**What is required:**
What is needed is an exact repeat of the lines from the one holding "A: Yes, less" through the final line of the data, with no pictures.

Records contained in a dataset
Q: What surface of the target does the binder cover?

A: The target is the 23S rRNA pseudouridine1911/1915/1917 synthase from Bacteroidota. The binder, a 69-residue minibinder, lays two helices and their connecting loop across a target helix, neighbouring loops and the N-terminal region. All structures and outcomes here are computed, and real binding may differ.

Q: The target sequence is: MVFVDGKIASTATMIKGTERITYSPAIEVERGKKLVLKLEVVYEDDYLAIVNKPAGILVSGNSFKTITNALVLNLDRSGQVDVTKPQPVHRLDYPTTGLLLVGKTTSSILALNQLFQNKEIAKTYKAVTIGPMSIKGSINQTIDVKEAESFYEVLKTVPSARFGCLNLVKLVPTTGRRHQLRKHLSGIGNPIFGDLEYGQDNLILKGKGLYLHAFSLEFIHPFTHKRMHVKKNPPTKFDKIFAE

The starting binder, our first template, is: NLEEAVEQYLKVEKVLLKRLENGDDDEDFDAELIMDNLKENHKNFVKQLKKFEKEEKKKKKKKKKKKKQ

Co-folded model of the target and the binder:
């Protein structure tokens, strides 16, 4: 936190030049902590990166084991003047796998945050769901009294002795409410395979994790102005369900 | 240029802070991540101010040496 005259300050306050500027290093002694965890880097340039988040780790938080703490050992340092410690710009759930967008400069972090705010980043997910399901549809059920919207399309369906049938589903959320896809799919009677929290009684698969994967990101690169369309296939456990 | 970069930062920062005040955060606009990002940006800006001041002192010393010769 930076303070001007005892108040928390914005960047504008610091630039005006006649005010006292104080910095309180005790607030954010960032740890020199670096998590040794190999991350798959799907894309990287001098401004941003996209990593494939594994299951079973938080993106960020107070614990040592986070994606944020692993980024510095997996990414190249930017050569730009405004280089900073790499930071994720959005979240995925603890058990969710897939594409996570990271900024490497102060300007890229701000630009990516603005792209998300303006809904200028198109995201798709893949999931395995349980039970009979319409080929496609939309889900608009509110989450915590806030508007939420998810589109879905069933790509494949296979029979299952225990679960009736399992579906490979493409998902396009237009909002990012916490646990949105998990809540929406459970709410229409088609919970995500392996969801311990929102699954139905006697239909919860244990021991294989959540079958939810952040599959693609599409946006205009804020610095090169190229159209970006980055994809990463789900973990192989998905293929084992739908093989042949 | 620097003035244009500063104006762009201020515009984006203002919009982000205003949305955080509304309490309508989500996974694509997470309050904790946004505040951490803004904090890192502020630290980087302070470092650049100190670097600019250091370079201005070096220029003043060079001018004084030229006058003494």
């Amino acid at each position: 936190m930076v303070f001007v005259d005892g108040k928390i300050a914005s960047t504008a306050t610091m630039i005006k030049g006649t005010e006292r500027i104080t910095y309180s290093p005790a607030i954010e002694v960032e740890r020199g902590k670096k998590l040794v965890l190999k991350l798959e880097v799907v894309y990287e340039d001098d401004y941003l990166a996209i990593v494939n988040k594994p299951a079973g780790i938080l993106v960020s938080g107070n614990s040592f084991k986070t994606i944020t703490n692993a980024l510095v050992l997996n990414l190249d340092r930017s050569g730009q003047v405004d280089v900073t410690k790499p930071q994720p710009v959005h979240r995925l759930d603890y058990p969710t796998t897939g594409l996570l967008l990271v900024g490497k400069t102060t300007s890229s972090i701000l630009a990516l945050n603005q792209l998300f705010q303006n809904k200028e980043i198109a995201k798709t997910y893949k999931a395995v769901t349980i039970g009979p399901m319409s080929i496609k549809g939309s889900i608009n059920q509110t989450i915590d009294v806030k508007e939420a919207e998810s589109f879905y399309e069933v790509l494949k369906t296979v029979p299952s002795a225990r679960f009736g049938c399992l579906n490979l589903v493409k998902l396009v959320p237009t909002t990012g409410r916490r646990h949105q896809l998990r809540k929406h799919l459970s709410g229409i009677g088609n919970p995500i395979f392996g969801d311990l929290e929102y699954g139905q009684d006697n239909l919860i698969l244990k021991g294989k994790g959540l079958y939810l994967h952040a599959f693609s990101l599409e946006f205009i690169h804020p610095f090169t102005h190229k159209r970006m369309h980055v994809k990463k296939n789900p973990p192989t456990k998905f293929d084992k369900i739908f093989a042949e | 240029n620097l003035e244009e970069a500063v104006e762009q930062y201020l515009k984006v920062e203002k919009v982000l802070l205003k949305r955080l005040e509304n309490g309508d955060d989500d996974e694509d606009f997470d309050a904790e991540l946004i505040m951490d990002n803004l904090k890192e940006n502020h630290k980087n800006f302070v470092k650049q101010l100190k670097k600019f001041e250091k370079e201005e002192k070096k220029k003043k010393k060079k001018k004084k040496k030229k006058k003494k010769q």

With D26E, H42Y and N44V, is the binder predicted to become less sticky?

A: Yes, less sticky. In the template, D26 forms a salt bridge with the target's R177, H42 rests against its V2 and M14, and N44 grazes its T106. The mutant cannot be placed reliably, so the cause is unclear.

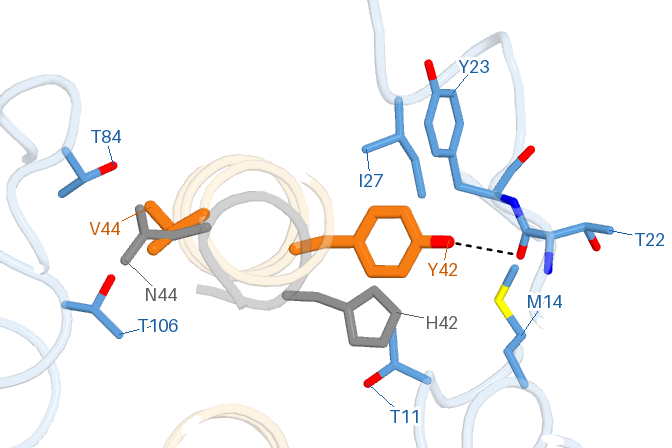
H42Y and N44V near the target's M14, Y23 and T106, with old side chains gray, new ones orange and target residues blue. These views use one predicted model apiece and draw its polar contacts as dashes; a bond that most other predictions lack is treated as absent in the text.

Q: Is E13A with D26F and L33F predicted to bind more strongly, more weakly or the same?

**Answer box:**
A: Yes, less sticky. In the template, D26 forms a salt bridge with the target's R177, H42 rests against its V2 and M14, and N44 grazes its T106. The mutant cannot be placed reliably, so the cause is unclear.

H42Y and N44V near the target's M14, Y23 and T106, with old side chains gray, new ones orange and target residues blue. These views use one predicted model apiece and draw its polar contacts as dashes; a bond that most other predictions lack is treated as absent in the text.

Q: Is E13A with D26F and L33F predicted to bind more strongly, more weakly or the same?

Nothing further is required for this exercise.